Tak hanya itu, sejumlah pejabat lain juga telah ditetapkan sebagai tersangka dalam kasus yang sama.

Mereka ialah Direktur Penindakan dan Penyidikan Direktorat Jenderal Bea dan Cukai periode 2024 hingga Januari 2026 Rizal, Kepala Subdirektorat Intelijen Penindakan dan Penyidikan Sisprian Subiaksono, serta Kepala Seksi Intelijen Orlando Hamonangan.

Menurut penyidikan, para terdakwa diduga mengatur agar barang impor milik perusahaan Blueray Cargo dapat lebih cepat keluar dari proses pengawasan kepabeanan.

Dalam perkembangan selanjutnya, pemilik perusahaan kargo tersebut disebut memberikan uang kepada pejabat Direktorat Jenderal Bea dan Cukai dengan total mencapai Rp61,3 miliar.

Hal ini terlihat dari aliran dana yang disebut diberikan di berbagai lokasi untuk memperlancar proses pengeluaran barang impor.

Pejabat Bea Cukai Disebut Terima Fasilitas Mewah

Selain uang, para terdakwa juga diduga memberikan berbagai fasilitas hiburan dan barang mewah kepada pejabat bea cukai sepanjang Juli 2025 hingga Januari 2026.

Secara faktual, fasilitas hiburan yang diberikan disebut mencapai Rp1,45 miliar.

Tak berhenti di situ, penyidik juga mengungkap adanya pemberian jam tangan merek Tag Heuer senilai Rp65 juta kepada Orlando Hamonangan.

Sementara itu, satu unit mobil Mazda CX-5 senilai Rp330 juta disebut diberikan kepada Enov Puji Wijanarko.

Pada sisi yang sama, kasus dugaan korupsi di Direktorat Jenderal Bea dan Cukai juga berkembang ke pejabat lainnya.
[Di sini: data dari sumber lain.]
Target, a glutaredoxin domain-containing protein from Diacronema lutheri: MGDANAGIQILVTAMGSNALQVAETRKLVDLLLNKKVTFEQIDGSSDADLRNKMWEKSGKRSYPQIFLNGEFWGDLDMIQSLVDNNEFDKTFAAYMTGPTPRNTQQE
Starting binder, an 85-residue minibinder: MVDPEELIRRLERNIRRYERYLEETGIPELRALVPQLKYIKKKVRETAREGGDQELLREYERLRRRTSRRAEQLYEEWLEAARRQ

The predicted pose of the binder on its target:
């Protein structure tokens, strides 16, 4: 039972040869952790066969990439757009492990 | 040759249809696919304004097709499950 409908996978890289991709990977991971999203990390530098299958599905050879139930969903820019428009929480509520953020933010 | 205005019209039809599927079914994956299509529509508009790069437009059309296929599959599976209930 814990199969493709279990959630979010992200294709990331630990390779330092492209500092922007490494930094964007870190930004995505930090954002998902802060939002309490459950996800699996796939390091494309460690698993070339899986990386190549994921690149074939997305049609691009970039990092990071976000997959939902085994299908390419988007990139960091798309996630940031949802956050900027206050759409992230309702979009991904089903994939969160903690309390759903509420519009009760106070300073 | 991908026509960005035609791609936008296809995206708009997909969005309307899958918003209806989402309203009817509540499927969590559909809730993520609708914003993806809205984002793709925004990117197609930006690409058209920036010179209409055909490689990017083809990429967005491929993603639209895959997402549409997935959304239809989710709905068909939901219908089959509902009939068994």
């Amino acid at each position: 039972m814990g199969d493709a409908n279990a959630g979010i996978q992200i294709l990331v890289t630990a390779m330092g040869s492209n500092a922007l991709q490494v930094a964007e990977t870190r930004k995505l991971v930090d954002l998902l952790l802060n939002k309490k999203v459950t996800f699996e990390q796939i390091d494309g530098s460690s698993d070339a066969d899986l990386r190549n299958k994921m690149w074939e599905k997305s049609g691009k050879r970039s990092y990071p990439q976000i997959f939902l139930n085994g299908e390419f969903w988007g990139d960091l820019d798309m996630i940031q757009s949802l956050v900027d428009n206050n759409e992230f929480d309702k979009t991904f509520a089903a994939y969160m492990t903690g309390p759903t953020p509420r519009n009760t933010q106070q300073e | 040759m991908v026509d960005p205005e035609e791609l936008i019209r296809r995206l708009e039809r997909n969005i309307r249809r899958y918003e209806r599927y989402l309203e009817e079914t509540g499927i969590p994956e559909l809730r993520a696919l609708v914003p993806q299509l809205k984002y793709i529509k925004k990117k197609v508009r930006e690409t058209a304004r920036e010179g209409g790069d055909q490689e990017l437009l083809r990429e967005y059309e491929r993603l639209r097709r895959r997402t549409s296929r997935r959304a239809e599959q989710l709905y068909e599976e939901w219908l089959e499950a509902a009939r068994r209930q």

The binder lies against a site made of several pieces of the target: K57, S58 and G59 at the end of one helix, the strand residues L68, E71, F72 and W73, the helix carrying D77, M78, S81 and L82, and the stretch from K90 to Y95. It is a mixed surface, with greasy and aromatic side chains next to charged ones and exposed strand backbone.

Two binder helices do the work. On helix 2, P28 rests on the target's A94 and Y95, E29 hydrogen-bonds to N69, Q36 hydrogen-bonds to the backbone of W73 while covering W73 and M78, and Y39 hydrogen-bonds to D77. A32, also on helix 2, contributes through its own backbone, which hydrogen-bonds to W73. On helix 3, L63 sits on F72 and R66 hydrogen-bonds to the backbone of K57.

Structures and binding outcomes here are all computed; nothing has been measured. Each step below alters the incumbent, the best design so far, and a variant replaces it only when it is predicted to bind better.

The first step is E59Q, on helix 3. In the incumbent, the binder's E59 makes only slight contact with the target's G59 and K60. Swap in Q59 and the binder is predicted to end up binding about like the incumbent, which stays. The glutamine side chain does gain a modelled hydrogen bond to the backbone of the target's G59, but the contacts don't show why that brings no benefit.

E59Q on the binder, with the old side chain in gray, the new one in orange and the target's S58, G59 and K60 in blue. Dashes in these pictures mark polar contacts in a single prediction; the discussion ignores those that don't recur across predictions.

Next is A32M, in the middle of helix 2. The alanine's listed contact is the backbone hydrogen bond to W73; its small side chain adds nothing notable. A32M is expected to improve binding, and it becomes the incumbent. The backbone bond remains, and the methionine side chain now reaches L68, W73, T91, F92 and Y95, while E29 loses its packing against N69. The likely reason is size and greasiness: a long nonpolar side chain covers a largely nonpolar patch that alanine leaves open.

Pada Februari 2026, Kepala Seksi Intelijen Cukai P2 DJBC Budiman Bayu Prasojo turut ditangkap KPK dalam penyidikan perkara dugaan korupsi importasi di lingkungan Direktorat Jenderal Bea dan Cukai Kementerian Keuangan.

Imbasnya, sorotan terhadap pengawasan internal dan integritas pejabat di institusi bea cukai kembali menguat di tengah dorongan pemerintah melakukan pembenahan birokrasi.